The third is to harvest rainwater more systematically, both through individual buildings and also through lakes. The rainfall incident over a city of 1,250 sq.km. is equivalent of 3,000 million litres per day. All buildings must collect or recharge rainwater on their plots. This will also mitigate urban flooding.
The fourth is to manage groundwater better, to ensure more recharge and to control unbridled exploitation through better governance. The normal rate of recharge is estimated at between 3 to 10 % of rainfall. We must identify recharge zones and make sure that this number goes up to at least 50%.
This increased recharge will prevent the groundwater table from collapsing and keep alive over 4,00,000 borewells drilled in the city. Over 1,400 million litres should then become the annual replenishment of groundwater to be drawn sustainably. Groundwater rules and regulations must be implemented vigorously.
The fifth is to reuse treated waste water systematically to meet a large portion of the non-potable demand. The city will set up waste-water treatment plants to be capable of treating 1,440 million litres per day. Nearly 900 million litres daily will be transferred to the neighbouring dry districts, yet over 500 million litres per day can be directly or indirectly reused for non-potable purpose, industrial purpose or to fill our lakes, thus enhancing ecological diversity and refilling groundwater for use. Investment will also be needed to improve the collection of sewage and to prevent their flow in storm-water drains.
The best model to follow is that of the ‘four taps’ approach. Piped water from external sources, harvested rainwater and water from local catchments, treated waste water, and groundwater must be the four taps.

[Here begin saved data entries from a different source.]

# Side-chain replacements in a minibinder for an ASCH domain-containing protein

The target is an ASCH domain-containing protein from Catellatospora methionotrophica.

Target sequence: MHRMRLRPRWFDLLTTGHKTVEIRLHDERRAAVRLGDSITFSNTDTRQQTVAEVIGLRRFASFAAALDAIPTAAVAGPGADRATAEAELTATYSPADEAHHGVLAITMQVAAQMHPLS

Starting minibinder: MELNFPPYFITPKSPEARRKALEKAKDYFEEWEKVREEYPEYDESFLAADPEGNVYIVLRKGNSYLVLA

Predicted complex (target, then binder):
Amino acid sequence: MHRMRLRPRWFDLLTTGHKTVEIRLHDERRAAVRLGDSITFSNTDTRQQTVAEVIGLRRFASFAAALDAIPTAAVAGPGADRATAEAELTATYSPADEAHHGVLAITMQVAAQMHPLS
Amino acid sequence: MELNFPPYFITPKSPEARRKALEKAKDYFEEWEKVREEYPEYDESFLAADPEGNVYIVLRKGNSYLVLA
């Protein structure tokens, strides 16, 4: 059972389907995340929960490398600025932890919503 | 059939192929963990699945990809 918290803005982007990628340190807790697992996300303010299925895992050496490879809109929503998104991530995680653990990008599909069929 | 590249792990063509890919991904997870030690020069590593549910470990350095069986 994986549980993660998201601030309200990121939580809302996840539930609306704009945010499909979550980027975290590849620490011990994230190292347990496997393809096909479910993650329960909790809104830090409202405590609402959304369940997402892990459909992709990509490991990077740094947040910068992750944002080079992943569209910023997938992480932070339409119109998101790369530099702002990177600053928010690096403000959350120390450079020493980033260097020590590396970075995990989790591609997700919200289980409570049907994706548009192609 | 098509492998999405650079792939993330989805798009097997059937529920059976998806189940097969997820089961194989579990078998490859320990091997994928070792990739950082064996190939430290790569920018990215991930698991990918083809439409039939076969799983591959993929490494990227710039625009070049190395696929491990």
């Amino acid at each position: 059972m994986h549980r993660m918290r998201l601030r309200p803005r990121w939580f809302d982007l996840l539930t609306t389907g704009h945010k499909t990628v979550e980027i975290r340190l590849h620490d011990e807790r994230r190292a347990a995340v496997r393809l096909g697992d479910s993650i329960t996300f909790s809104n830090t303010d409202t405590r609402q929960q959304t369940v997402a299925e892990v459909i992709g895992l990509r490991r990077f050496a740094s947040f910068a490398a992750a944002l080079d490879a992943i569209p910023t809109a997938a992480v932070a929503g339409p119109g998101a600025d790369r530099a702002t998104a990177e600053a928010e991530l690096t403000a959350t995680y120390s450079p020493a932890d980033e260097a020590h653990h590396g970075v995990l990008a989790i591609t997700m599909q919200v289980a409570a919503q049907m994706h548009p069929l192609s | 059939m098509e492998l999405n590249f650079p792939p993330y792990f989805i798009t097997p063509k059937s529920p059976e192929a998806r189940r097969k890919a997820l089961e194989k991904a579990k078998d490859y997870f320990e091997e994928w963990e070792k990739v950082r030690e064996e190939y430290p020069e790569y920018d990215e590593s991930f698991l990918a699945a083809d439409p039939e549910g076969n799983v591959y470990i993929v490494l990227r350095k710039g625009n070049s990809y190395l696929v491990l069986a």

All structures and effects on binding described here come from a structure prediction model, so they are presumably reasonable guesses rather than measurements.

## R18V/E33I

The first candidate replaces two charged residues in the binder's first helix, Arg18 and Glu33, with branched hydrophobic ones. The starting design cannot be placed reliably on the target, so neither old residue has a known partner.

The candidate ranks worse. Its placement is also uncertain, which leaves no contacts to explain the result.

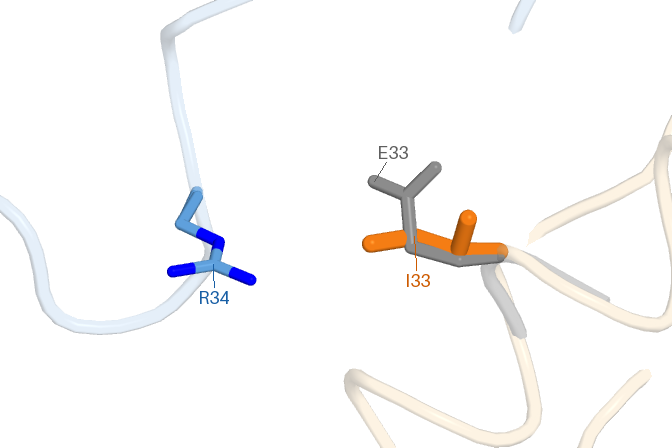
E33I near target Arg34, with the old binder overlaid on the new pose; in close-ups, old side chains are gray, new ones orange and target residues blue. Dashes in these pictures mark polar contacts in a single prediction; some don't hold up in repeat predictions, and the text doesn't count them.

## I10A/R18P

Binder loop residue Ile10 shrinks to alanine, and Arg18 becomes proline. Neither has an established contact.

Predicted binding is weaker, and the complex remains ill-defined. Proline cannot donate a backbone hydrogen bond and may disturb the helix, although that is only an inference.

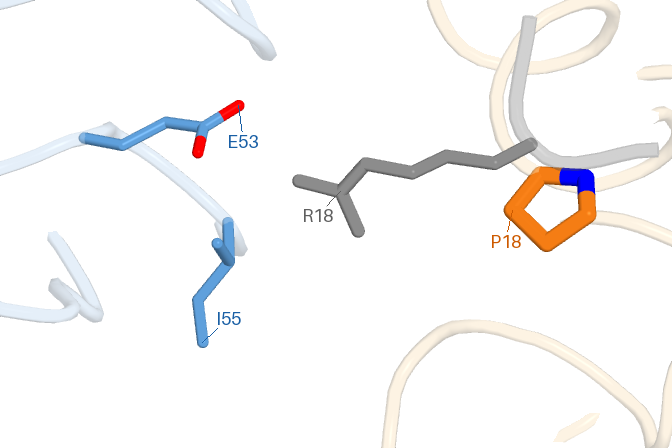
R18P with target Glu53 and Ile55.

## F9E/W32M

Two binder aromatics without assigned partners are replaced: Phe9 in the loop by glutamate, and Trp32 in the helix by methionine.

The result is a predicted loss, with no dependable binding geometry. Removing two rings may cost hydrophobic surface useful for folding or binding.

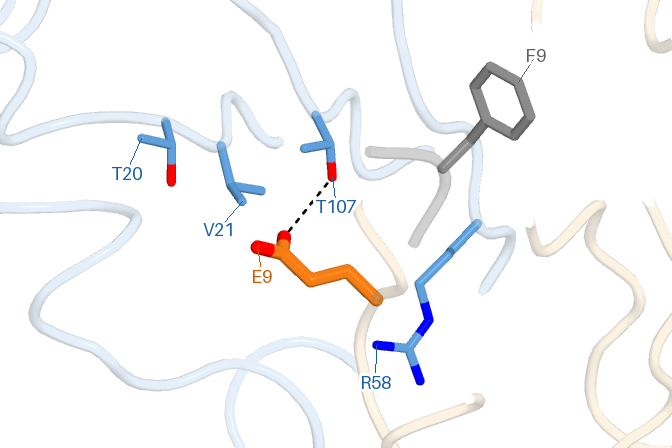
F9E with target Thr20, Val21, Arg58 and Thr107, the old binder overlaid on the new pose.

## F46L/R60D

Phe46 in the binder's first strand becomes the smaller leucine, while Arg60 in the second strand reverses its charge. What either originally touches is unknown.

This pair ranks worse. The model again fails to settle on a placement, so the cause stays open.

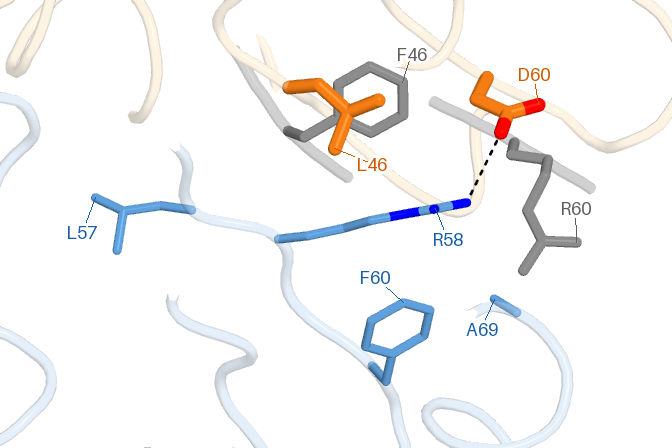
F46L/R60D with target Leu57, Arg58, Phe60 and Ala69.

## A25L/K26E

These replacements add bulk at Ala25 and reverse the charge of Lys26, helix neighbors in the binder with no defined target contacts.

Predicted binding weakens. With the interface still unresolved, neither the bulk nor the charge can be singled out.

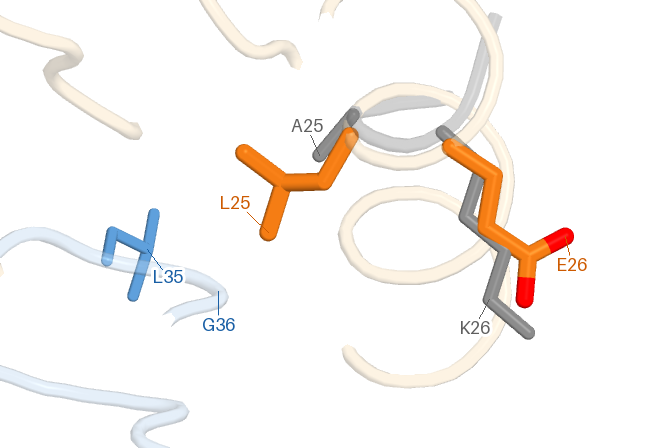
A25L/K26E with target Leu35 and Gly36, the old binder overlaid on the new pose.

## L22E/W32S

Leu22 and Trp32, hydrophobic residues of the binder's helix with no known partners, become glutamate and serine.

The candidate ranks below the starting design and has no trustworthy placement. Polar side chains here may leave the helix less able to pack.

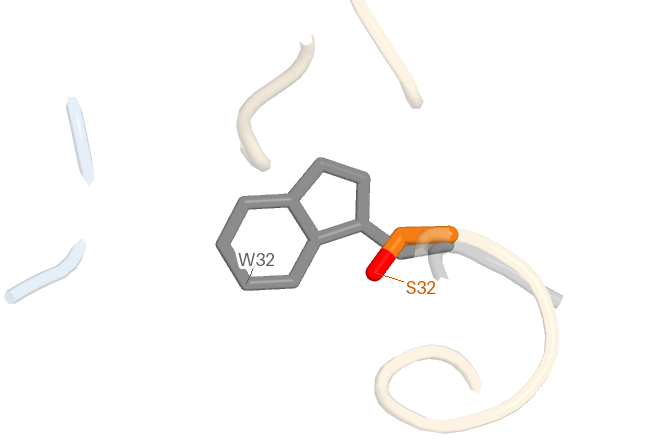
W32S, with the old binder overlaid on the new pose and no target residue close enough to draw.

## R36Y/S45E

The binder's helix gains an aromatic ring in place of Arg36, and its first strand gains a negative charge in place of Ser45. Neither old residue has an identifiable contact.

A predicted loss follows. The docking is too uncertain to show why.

Finally, the most important thing to do is to build our institution of water supply, the Bangalore Water Supply and Sewerage Board, to be a strong, professional, capable, and financially independent organisation.
It should be capable of delivering universal connection to all people in the city and manage all water in the city, including groundwater. Then only can we come close to being water sustainable and resilient.
(S. Vishwanath is urban planner and water conservation expert. He is secretary-general, International Rainwater Rainwater Catchment Systems Association.)